▶ _Your task_
Search the records below for the string "against", and report each line that contains it.

▶ _Entries supplied_
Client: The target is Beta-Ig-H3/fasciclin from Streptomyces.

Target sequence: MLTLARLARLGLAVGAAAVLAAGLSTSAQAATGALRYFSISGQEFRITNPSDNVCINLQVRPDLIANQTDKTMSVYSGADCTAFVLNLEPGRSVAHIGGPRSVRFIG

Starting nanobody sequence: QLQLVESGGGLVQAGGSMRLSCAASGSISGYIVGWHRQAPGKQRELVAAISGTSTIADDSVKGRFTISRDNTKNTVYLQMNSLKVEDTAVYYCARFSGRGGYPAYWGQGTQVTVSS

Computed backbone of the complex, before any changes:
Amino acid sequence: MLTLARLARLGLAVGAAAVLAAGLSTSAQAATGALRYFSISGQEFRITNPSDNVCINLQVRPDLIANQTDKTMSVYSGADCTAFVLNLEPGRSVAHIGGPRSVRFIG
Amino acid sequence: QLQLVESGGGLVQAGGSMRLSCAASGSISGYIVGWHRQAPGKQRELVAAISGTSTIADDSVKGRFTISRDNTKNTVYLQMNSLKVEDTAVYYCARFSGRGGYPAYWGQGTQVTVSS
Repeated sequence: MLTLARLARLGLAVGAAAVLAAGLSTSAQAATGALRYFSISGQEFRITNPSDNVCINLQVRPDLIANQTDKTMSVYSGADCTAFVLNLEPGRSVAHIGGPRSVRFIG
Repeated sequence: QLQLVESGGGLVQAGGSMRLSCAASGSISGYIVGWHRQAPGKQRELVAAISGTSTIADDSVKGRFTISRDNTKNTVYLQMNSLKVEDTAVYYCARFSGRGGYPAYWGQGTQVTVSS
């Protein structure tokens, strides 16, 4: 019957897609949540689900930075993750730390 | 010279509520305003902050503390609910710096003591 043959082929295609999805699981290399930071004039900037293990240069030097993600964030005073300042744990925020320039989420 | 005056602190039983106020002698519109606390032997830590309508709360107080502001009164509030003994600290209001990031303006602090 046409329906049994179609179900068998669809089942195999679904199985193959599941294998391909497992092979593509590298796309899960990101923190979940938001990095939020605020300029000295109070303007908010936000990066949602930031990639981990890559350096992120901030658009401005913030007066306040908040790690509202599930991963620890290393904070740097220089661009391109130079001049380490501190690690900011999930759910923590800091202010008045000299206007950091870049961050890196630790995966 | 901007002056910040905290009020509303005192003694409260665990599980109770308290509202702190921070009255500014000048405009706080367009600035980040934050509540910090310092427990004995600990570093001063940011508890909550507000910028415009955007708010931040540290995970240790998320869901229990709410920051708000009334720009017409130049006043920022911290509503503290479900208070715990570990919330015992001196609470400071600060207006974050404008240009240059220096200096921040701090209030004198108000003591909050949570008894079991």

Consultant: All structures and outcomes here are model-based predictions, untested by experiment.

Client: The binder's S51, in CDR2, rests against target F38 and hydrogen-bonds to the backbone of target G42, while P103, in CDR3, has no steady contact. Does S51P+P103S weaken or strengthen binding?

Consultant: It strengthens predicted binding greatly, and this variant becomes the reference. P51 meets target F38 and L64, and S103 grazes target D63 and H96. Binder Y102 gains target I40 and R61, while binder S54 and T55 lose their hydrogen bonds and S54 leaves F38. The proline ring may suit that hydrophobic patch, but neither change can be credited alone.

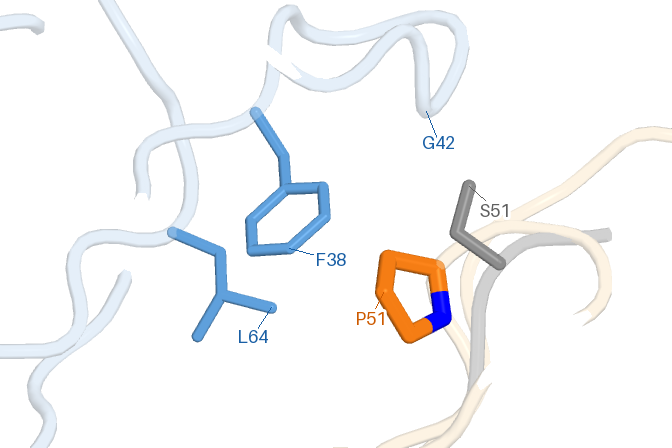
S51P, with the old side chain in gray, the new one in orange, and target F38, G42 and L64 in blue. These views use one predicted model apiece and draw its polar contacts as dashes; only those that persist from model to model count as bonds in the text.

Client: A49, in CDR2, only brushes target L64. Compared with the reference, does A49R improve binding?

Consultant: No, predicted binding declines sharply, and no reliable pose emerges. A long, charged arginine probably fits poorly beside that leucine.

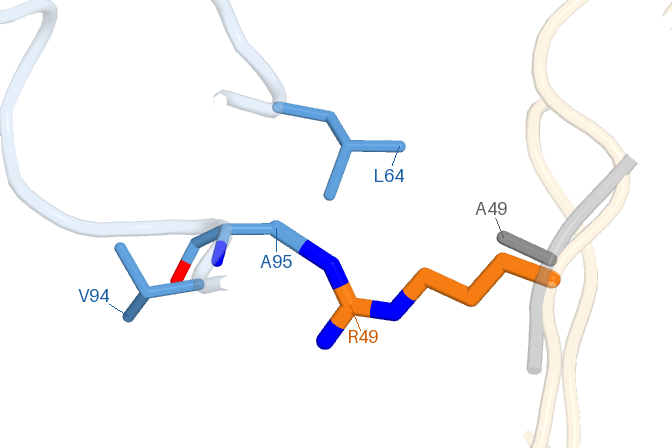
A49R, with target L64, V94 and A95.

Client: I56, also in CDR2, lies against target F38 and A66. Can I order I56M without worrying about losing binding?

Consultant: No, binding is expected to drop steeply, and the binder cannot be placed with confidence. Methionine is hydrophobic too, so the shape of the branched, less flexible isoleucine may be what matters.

▶ _Result below_
Client: The binder's S51, in CDR2, rests against target F38 and hydrogen-bonds to the backbone of target G42, while P103, in CDR3, has no steady contact. Does S51P+P103S weaken or strengthen binding?
Client: I56, also in CDR2, lies against target F38 and A66. Can I order I56M without worrying about losing binding?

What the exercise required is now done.